======== Source material
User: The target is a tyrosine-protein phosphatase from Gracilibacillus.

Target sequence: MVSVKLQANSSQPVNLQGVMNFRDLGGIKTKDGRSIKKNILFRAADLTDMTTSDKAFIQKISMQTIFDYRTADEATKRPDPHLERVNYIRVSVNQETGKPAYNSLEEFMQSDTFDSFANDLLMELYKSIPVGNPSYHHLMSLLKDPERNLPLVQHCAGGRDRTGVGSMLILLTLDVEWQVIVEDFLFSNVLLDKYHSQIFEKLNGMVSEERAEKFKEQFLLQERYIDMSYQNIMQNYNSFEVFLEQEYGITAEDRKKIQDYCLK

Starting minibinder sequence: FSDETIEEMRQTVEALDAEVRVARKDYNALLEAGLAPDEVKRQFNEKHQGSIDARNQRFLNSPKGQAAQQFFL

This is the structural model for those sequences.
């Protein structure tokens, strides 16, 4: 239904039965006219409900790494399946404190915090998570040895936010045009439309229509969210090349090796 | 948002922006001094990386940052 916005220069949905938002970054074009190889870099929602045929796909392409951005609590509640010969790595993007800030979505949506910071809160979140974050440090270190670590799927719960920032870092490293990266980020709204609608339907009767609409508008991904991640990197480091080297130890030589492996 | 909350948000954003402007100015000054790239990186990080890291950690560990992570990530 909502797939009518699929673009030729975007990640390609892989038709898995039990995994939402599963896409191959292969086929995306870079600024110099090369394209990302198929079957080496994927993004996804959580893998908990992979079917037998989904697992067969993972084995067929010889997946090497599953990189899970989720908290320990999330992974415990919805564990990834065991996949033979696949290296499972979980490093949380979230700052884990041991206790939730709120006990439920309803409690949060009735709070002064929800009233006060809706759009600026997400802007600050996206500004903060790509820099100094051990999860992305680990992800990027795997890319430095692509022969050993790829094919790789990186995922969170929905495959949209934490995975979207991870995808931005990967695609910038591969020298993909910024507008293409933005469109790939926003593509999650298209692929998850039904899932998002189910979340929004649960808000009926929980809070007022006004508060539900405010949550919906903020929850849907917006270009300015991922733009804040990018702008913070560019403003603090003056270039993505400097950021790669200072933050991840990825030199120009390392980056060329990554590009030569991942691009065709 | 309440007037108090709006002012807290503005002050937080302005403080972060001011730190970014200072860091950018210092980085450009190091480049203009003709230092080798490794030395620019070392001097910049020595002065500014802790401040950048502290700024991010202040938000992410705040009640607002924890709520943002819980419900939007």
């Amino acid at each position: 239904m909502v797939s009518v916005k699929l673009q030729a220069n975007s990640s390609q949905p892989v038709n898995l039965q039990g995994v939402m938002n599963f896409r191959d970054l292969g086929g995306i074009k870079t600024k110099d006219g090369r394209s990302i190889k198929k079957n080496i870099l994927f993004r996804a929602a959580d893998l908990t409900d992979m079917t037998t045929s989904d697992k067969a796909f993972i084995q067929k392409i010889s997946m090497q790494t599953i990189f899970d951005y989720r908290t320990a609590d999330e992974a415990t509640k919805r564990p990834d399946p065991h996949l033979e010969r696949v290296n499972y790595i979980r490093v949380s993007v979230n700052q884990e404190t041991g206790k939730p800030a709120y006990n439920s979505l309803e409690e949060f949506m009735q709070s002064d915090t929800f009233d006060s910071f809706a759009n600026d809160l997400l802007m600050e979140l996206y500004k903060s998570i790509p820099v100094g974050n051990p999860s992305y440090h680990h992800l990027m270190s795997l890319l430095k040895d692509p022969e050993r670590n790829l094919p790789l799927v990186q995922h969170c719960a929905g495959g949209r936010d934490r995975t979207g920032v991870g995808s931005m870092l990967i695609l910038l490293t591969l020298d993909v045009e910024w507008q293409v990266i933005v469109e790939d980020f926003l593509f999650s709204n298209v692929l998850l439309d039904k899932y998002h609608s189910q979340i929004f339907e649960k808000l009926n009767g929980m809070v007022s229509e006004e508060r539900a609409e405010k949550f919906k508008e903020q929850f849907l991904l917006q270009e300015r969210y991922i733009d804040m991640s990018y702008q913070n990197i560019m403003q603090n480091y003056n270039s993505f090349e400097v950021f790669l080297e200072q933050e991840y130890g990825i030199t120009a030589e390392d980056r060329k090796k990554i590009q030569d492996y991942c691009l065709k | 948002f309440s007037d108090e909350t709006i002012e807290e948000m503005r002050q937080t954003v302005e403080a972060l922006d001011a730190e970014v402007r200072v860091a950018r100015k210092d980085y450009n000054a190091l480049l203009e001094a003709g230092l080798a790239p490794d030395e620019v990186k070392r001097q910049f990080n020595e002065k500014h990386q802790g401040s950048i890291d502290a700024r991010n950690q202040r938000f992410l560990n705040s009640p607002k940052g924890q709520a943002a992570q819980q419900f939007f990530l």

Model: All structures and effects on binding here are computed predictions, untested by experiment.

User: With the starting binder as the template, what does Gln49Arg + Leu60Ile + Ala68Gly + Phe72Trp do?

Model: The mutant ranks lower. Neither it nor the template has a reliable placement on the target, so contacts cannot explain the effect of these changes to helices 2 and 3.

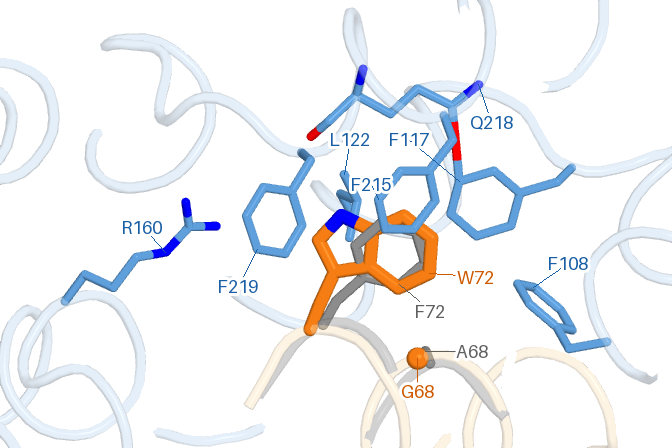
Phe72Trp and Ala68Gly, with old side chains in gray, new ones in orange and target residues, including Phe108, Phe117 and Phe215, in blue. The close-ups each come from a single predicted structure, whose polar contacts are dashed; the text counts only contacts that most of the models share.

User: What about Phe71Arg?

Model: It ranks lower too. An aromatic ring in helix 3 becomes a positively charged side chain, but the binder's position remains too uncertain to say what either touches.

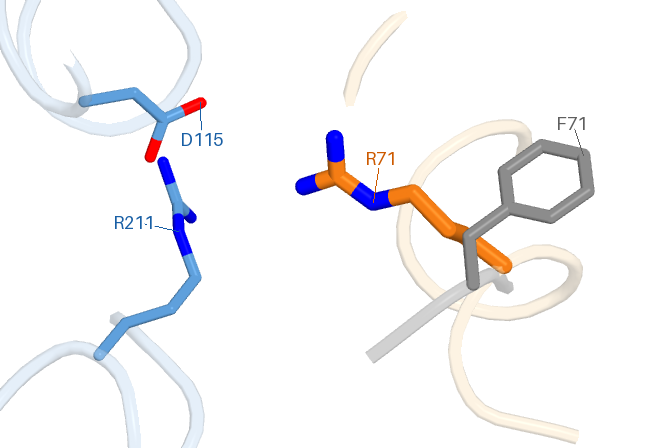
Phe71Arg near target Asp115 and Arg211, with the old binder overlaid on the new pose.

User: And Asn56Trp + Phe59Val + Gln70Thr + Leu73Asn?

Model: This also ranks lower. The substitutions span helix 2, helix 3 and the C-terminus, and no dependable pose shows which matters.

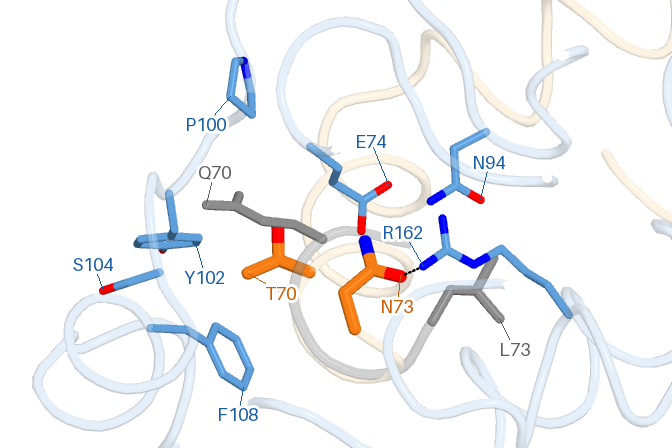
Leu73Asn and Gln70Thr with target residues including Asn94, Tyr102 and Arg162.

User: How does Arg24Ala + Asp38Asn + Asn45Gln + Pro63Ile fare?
================
* _Assignment_: A single figure, the number of lines above with the word "pose", is the whole answer.

* _Solved problem_: 2